国际总裁爱上老人斑老人臭的我

第1章

国际总裁爱上老人斑老人臭的我 小鸽不如不鸽 2026-04-24 11:48:28 现代言情
第一章 老人臭
我叫王招娣,二十九岁,未婚,职业是写字楼保洁员。
每天早上六点,我准时出现在CBD最高的那栋写字楼里,推着我的清洁车,从四十八层的总裁办公区开始往下擦。玻璃幕墙外面的城市刚刚醒来,阳光照在那些擦得透亮的玻璃上,能看见我的倒影——一个穿着蓝色工装、头发随便扎成马尾、脸上有斑的女人。
不是雀斑。是老人斑。
我二十九岁,长了老人斑。额头上有两块,左边脸颊有一块,颜色是那种洗不掉的黄褐色,像被烟头烫过之后留下的疤。皮肤科的医生说这叫“脂溢性角化”,跟年纪没关系,跟基因有关系。我问他能不能激光打掉,他说能,打一次两千,可能要打三四次。我当时站起来就走了。两千块,够我交两个月的房租。
除了老人斑,我还有老人臭。
不是骂人,是真的老人臭。科学上叫“加龄臭”,是皮肤分泌的脂肪酸氧化之后产生的一种味道。正常的加龄臭一般出现在四十岁以后,但我从二十岁就有了。夏天最明显,腋下和后背会散发出一股淡淡的、油腻的、像旧衣服在柜子里放久了的那种味道。我试过很多办法——药皂、止汗露、除臭喷雾,每天洗两次澡,衣服用消毒液泡。管用几个小时,然后味道又回来了。

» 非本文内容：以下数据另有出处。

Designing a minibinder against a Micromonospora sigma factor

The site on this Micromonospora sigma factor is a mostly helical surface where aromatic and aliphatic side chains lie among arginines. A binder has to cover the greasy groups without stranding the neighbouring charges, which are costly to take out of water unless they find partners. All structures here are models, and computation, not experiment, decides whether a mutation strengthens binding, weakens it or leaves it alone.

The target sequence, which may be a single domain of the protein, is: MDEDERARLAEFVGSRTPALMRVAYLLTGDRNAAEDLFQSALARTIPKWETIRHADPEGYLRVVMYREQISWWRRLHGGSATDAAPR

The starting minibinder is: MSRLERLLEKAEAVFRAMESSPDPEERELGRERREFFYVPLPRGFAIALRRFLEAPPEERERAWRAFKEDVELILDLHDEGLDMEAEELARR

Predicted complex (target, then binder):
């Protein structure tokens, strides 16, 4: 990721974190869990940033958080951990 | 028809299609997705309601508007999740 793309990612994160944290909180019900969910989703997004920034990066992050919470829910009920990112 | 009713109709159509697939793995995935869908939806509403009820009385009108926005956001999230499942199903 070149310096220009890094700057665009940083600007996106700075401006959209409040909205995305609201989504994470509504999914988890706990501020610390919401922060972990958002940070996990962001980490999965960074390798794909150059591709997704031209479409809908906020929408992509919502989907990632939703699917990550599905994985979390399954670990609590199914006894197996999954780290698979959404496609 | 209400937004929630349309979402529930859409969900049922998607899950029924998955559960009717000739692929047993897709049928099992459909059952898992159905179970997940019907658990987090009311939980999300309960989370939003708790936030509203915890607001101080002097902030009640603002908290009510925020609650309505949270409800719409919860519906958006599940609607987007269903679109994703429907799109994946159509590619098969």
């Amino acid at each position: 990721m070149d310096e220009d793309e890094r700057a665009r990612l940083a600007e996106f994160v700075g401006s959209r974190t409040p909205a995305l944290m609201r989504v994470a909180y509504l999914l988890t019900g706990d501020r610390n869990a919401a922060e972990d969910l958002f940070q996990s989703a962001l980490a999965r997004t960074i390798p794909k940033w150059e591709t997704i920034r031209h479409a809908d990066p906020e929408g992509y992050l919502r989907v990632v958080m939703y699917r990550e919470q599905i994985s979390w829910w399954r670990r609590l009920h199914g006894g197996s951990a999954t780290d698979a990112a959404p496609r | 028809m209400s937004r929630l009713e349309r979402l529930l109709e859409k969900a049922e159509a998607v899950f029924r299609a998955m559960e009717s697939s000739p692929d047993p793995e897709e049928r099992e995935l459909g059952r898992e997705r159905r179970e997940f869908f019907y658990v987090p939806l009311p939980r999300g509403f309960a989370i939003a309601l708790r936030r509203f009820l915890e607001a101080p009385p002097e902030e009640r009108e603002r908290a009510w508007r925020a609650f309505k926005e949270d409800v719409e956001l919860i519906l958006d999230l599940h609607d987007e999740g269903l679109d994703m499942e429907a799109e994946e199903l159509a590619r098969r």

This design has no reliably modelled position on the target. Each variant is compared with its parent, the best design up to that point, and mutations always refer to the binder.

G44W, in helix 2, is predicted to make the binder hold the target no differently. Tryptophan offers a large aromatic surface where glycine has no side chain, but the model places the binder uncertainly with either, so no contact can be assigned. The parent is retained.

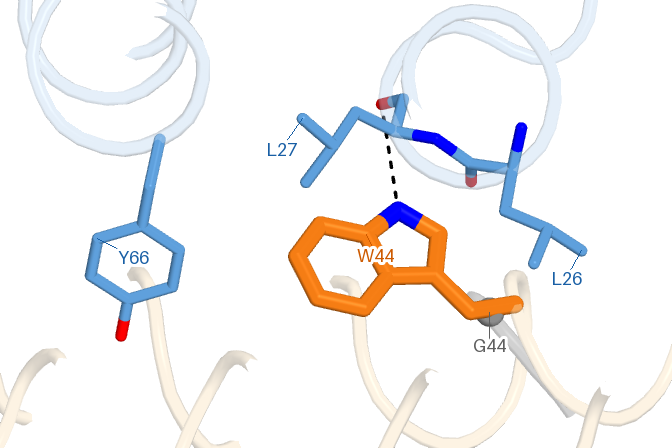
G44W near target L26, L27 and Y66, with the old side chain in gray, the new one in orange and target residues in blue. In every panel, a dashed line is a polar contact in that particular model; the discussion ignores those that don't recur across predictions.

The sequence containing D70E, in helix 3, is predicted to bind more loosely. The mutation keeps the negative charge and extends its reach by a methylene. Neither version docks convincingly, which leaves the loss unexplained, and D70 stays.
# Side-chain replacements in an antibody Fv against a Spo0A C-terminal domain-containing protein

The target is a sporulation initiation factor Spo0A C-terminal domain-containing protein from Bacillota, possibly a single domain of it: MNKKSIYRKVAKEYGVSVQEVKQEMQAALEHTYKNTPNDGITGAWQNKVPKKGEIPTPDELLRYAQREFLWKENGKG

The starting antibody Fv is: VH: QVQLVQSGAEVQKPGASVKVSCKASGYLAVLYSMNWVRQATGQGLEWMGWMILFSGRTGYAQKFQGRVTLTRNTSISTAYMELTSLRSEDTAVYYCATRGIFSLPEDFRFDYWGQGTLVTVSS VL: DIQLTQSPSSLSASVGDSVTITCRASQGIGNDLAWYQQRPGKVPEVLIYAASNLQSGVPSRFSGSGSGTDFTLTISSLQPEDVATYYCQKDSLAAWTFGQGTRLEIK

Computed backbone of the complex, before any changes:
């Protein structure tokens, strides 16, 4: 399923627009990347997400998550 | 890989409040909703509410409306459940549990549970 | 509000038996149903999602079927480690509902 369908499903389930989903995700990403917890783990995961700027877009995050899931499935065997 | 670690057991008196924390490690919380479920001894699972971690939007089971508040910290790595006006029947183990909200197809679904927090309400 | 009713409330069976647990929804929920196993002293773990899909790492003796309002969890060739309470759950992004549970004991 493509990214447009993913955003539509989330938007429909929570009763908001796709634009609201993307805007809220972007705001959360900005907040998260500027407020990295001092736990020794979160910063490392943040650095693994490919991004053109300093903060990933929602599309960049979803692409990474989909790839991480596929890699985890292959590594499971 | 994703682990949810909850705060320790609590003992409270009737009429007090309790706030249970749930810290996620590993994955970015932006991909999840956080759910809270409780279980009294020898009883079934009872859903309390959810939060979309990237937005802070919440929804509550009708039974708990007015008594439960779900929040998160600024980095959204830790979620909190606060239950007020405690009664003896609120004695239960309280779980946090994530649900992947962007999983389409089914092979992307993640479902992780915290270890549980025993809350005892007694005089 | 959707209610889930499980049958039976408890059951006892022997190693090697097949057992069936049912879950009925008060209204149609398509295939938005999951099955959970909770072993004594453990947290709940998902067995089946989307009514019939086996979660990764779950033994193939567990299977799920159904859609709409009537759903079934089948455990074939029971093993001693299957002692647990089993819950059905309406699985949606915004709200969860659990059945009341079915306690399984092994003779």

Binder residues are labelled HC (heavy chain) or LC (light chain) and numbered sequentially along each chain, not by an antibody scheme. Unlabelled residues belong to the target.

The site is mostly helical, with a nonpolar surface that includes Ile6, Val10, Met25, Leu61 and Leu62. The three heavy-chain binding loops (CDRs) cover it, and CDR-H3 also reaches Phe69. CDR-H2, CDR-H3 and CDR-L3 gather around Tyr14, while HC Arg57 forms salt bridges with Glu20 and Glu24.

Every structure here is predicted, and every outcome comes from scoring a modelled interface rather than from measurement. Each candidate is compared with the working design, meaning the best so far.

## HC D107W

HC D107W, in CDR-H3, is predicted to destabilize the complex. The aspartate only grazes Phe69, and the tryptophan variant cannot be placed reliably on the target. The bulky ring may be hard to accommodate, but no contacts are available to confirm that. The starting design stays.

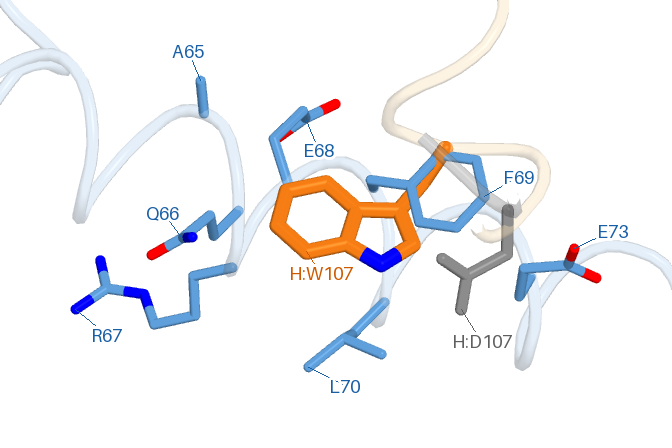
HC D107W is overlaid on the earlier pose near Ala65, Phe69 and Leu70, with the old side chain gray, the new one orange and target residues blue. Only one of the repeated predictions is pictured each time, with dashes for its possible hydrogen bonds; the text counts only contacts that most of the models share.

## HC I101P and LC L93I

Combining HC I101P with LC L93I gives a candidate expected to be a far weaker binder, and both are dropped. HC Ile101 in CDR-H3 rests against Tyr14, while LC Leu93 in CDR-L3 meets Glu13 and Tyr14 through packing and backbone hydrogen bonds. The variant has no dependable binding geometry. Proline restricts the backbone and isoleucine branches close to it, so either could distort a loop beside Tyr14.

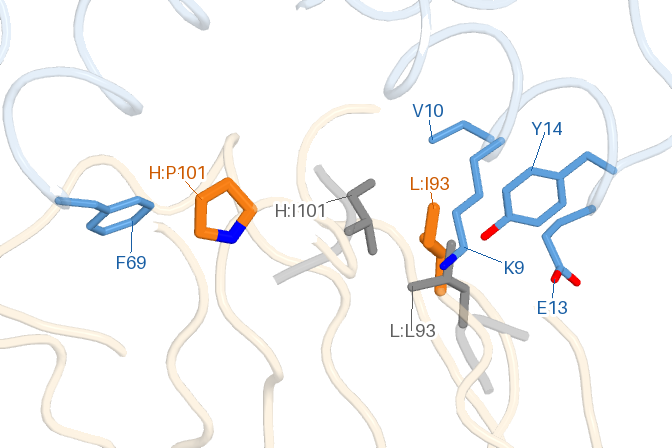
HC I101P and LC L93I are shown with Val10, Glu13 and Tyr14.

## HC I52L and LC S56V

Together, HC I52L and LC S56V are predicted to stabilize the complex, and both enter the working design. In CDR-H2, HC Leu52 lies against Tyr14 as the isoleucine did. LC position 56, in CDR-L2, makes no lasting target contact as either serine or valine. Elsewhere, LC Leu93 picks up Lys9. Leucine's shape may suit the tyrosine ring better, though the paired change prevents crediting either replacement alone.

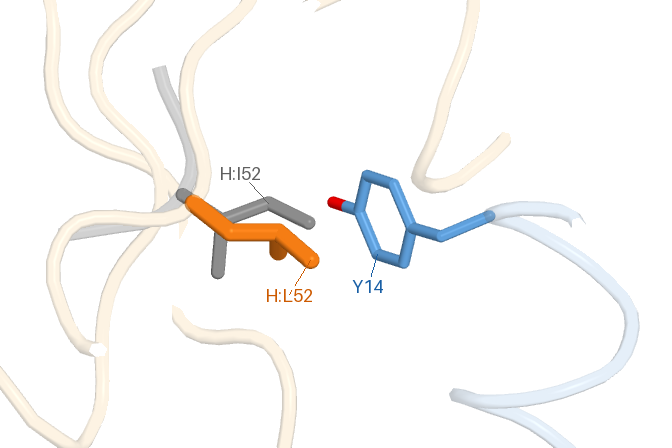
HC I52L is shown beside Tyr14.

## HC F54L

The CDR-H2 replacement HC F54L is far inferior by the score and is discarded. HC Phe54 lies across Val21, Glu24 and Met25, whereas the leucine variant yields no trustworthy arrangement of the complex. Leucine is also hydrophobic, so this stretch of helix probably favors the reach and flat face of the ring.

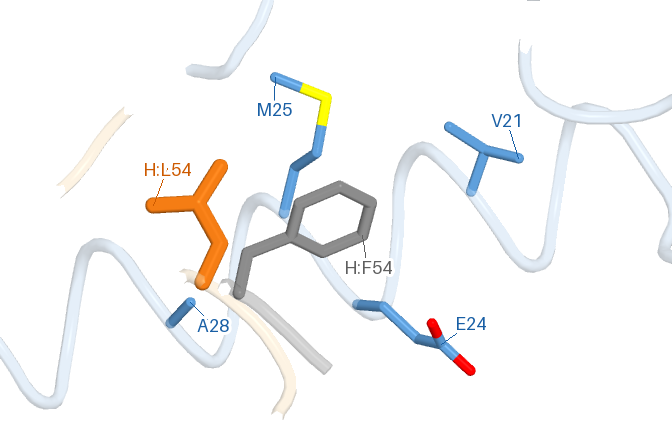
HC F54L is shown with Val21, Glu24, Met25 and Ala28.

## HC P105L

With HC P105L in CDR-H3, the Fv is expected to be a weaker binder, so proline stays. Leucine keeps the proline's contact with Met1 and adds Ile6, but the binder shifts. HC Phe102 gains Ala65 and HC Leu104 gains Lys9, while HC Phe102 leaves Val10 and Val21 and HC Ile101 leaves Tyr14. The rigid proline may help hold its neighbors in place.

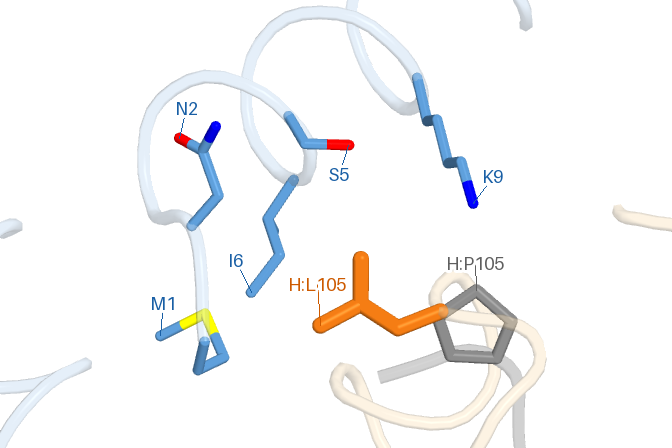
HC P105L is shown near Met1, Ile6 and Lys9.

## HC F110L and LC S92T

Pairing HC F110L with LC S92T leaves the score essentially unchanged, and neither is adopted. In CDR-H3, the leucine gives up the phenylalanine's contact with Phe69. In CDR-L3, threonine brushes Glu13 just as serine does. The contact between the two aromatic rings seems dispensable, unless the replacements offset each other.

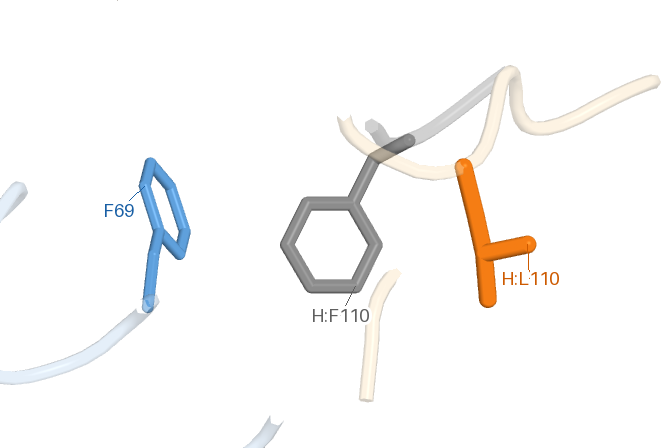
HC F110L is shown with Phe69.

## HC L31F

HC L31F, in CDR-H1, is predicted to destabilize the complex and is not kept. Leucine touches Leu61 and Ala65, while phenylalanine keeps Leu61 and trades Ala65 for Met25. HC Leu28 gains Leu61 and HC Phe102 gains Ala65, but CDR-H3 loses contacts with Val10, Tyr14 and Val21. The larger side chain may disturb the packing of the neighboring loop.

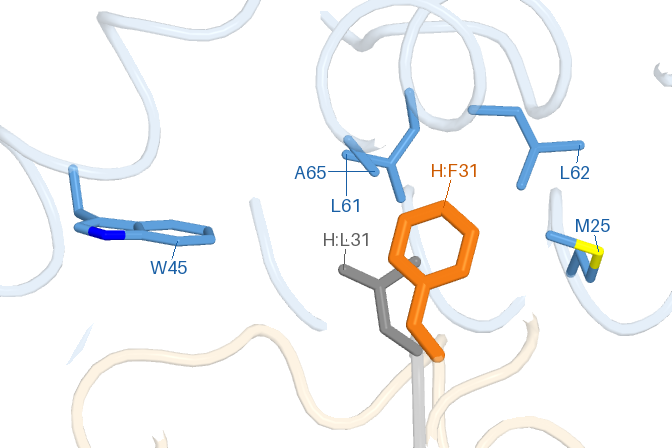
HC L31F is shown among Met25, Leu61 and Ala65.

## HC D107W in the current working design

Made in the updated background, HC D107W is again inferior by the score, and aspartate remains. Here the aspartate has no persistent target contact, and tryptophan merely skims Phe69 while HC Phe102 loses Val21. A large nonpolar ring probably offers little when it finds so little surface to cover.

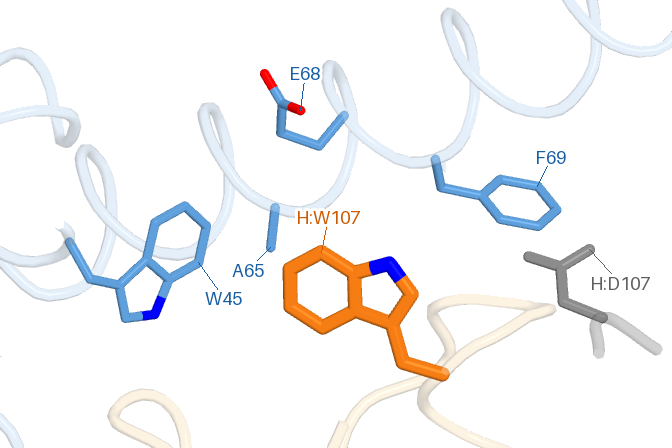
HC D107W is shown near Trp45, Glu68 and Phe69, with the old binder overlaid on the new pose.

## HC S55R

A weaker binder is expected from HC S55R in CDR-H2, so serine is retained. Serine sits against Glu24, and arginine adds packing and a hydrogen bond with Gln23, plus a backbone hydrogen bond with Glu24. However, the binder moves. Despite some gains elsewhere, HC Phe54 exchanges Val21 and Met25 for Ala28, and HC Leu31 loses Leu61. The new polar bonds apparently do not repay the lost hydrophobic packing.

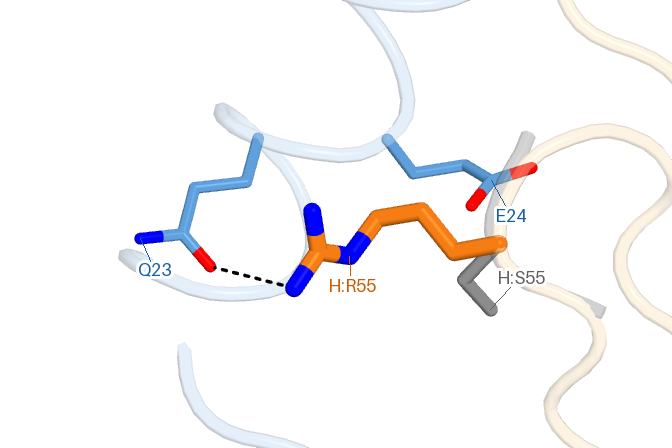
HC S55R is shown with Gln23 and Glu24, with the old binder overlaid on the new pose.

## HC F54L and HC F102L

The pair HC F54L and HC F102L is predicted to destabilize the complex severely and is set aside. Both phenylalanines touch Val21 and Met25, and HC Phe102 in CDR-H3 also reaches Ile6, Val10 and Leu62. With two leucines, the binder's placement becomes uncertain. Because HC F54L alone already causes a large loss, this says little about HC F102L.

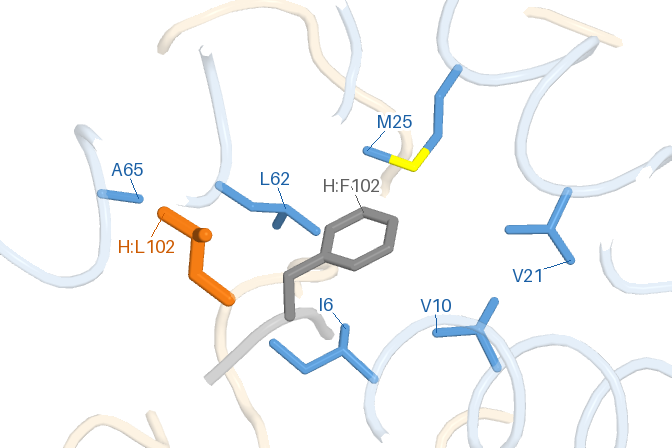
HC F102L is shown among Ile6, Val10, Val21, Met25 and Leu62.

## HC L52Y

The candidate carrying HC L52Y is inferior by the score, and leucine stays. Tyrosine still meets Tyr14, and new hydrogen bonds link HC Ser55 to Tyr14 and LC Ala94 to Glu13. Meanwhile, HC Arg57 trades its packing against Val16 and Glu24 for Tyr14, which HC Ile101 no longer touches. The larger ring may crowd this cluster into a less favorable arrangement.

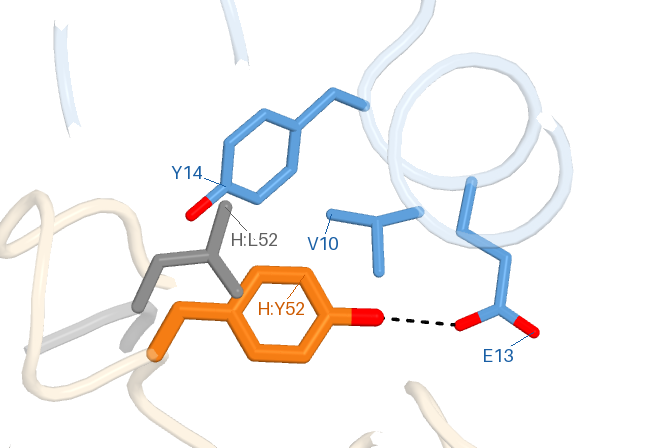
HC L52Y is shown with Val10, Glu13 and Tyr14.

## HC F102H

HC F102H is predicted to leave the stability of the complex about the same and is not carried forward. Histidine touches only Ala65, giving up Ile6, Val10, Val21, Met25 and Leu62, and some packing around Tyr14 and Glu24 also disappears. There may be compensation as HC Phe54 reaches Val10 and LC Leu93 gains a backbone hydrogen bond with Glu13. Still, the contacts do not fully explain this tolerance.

所以我选择了一份不用跟人打交道的职业。保洁员很好。写字楼里的白领们从我身边走过的时候,最多皱一下眉头,然后快步离开。没有人会停下来问我“你身上什么味道”,没有人会盯着我脸上的斑看超过两秒。我在他们眼里是一台会移动的清洁机器,机器的味道不重要,机器的长相也不重要。
这就是我,王招娣。二十九岁,老人斑,老人臭,月薪四千,存款一万八,人生的高光时刻是上个月在电梯里捡到了五十块钱。
而我的妹妹王盼娣,今年二十四岁,身高一米五八,体重二百零三斤。她跟我是同一个妈生的,但我们俩的区别,大概等于天鹅和河马的区别。不是说我。她是河马。
第二章 二百斤的妹妹
王盼娣在一家直播公司当主播。
不是那种带货的头部主播,是那种在深夜档对着几十个观众唱歌聊天的小主播。她的直播间名字叫“盼盼小甜甜”,头像是美颜拉满的自拍,简介写着“可盐可甜,喜欢我的点点关注”。美颜滤镜下的王盼娣,下巴是尖的,眼睛是大的,皮肤是白的。现实中的王盼娣,下巴有三层,眼睛被肉挤成一条缝,皮肤因为长期熬夜直播泛着油光。但她不觉得这是问题。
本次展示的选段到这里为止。